* **STUDY MATERIAL**:

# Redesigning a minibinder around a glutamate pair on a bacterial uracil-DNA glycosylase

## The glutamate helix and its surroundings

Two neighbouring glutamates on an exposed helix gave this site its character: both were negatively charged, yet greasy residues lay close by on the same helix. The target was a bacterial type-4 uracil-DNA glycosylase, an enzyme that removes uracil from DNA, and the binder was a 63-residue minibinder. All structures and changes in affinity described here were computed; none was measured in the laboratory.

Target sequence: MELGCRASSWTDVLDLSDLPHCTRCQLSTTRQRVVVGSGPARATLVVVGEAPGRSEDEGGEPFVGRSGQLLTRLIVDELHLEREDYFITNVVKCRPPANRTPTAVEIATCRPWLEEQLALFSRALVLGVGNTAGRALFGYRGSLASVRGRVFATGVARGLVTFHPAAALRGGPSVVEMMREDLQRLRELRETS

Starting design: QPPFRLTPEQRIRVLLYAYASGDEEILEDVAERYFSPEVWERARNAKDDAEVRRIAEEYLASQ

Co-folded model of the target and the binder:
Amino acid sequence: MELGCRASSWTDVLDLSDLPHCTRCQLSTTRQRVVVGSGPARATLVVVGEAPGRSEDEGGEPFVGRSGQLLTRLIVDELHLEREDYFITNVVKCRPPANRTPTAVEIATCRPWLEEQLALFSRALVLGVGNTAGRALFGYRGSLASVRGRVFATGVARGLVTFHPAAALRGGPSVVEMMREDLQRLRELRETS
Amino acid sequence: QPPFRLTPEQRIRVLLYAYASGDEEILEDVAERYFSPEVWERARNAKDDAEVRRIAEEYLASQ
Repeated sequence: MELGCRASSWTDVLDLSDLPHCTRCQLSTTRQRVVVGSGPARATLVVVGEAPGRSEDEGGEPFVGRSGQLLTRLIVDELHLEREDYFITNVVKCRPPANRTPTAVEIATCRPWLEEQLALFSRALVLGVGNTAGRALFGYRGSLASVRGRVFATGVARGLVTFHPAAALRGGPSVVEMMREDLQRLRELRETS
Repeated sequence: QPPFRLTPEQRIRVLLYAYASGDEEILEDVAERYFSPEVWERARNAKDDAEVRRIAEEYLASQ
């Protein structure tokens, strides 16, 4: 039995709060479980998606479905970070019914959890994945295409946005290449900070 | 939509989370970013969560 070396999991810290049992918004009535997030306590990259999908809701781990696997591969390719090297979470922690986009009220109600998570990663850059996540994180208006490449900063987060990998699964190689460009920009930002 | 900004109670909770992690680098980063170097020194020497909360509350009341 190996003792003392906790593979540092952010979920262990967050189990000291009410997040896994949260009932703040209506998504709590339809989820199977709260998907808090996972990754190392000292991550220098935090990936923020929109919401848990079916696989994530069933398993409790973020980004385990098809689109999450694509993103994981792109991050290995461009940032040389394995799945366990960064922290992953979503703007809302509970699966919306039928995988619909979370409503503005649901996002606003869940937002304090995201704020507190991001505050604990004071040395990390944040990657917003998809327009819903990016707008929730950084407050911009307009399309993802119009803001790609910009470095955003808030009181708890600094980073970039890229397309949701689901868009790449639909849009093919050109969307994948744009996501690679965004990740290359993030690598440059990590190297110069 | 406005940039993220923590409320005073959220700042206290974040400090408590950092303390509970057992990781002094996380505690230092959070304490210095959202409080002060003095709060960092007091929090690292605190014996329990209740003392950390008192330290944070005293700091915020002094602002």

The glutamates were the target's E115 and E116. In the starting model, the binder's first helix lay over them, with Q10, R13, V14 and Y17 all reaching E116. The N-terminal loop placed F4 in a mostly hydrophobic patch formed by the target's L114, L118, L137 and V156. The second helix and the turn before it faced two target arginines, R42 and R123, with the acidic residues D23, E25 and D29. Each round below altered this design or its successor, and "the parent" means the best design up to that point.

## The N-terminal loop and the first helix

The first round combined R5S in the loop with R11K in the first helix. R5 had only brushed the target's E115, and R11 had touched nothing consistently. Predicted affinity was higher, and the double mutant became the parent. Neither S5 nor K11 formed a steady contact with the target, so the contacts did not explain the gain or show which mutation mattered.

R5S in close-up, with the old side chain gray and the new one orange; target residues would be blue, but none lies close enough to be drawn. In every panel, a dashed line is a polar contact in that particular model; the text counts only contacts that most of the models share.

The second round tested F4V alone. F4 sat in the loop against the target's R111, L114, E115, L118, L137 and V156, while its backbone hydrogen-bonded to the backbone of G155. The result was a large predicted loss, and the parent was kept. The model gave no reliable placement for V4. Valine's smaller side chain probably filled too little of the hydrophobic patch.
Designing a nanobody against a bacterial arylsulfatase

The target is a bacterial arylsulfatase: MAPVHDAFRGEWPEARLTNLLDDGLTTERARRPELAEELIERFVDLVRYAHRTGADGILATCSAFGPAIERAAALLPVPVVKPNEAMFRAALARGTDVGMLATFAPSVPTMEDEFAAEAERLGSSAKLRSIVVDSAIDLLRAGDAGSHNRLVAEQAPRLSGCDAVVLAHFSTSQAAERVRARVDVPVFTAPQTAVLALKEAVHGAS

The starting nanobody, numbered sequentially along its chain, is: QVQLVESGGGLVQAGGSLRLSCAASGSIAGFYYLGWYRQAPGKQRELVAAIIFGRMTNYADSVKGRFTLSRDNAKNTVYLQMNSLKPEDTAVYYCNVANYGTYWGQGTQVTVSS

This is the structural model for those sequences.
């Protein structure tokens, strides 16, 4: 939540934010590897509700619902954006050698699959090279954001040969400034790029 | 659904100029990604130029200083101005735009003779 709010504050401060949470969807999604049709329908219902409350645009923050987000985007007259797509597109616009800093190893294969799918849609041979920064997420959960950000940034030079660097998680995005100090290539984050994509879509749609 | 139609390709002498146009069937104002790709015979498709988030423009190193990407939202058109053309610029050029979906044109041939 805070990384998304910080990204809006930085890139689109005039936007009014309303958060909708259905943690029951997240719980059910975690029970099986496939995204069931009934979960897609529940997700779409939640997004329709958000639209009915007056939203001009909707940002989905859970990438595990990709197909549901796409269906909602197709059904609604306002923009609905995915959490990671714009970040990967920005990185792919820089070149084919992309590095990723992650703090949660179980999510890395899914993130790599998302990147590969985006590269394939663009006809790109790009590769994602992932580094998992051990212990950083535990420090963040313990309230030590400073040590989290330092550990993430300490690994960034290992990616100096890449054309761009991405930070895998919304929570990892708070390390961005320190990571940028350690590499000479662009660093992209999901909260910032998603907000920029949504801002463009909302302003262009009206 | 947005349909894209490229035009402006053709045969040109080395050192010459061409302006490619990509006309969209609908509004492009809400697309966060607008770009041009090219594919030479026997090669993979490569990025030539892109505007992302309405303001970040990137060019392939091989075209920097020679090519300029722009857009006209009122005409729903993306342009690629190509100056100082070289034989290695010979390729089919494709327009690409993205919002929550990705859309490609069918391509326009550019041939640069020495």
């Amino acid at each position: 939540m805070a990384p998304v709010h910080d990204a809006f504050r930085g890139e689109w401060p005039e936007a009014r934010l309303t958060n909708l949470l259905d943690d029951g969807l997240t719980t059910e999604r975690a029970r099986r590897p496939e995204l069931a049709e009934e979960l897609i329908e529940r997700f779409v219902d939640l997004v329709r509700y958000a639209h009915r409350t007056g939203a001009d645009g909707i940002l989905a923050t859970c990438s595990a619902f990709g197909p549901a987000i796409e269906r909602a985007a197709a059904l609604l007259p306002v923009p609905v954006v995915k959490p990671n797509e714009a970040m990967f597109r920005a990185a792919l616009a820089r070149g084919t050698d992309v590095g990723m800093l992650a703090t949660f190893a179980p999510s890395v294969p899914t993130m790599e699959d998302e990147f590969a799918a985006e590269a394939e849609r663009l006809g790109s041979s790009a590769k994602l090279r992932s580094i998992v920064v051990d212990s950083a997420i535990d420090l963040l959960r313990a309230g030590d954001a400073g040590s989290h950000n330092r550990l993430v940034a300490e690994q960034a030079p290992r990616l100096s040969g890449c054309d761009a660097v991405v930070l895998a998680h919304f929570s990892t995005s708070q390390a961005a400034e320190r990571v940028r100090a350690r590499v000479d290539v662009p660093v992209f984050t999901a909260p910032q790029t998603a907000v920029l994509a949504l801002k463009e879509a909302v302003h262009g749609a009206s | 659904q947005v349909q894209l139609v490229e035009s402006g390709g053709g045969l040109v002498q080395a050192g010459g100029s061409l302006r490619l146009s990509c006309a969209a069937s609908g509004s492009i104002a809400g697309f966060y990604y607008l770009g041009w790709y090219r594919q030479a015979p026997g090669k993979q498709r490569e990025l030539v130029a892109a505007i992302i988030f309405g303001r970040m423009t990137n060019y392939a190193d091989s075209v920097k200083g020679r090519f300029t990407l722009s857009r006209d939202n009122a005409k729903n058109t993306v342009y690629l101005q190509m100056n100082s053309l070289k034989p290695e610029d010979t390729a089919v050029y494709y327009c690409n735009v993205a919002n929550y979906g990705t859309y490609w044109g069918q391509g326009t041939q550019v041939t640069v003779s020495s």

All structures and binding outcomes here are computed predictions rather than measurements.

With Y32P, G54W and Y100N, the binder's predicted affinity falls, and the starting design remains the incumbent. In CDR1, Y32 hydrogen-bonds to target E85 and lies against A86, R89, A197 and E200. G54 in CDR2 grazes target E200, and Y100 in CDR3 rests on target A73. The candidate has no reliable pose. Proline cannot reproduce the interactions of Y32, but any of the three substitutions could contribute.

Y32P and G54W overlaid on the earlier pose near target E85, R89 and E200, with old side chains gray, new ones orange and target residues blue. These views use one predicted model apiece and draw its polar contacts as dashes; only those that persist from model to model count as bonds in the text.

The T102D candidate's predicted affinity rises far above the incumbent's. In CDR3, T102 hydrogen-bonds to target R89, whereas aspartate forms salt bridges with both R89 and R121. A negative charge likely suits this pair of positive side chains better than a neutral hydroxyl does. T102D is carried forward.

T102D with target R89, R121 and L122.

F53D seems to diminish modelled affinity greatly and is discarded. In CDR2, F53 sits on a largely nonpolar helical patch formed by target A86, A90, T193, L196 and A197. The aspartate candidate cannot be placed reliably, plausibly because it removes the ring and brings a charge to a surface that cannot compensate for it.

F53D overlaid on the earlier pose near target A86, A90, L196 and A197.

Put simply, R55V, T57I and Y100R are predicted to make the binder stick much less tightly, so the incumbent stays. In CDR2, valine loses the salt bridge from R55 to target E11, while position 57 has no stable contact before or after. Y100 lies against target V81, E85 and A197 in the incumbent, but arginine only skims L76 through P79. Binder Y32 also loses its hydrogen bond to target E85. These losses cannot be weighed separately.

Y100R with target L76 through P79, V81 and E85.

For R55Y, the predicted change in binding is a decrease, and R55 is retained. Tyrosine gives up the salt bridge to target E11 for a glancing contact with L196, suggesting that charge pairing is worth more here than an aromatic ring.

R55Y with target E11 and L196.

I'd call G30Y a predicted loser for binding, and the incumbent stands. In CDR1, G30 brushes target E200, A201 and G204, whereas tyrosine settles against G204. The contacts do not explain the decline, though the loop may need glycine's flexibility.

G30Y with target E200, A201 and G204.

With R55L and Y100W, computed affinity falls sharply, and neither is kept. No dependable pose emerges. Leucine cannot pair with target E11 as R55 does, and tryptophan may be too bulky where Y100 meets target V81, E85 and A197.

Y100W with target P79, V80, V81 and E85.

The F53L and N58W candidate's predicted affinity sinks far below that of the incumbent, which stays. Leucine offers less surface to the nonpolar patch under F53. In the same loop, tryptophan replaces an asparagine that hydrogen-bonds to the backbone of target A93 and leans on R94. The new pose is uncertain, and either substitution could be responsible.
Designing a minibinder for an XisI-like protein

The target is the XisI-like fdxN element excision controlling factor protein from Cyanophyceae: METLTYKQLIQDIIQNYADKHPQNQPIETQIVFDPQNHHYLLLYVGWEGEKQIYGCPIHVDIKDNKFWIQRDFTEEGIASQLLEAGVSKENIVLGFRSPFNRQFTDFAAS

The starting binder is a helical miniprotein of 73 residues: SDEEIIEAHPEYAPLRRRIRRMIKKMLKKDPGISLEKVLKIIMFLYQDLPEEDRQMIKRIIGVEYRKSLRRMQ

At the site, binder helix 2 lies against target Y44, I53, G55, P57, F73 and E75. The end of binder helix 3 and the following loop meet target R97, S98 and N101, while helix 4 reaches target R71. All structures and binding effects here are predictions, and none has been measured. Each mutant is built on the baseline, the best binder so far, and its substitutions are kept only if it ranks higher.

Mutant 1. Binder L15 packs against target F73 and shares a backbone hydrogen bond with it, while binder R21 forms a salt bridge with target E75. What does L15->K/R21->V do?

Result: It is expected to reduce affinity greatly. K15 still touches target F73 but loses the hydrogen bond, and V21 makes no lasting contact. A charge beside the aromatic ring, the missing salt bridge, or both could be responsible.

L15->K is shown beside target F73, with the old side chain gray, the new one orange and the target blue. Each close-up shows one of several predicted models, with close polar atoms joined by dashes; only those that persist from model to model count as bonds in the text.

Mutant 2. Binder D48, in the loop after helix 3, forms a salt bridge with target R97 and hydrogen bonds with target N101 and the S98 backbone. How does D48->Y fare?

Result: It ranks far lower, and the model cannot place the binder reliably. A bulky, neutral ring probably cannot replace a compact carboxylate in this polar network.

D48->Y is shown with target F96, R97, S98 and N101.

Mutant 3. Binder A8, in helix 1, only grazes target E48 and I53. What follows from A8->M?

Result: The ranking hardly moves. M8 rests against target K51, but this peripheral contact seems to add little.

* **PROBLEM TO SOLVE**: Anywhere the listing shows the word "removes", copy the full line.

* **EXPECTED ANSWER**:
Two neighbouring glutamates on an exposed helix gave this site its character: both were negatively charged, yet greasy residues lay close by on the same helix. The target was a bacterial type-4 uracil-DNA glycosylase, an enzyme that removes uracil from DNA, and the binder was a 63-residue minibinder. All structures and changes in affinity described here were computed; none was measured in the laboratory.
F53D seems to diminish modelled affinity greatly and is discarded. In CDR2, F53 sits on a largely nonpolar helical patch formed by target A86, A90, T193, L196 and A197. The aspartate candidate cannot be placed reliably, plausibly because it removes the ring and brings a charge to a surface that cannot compensate for it.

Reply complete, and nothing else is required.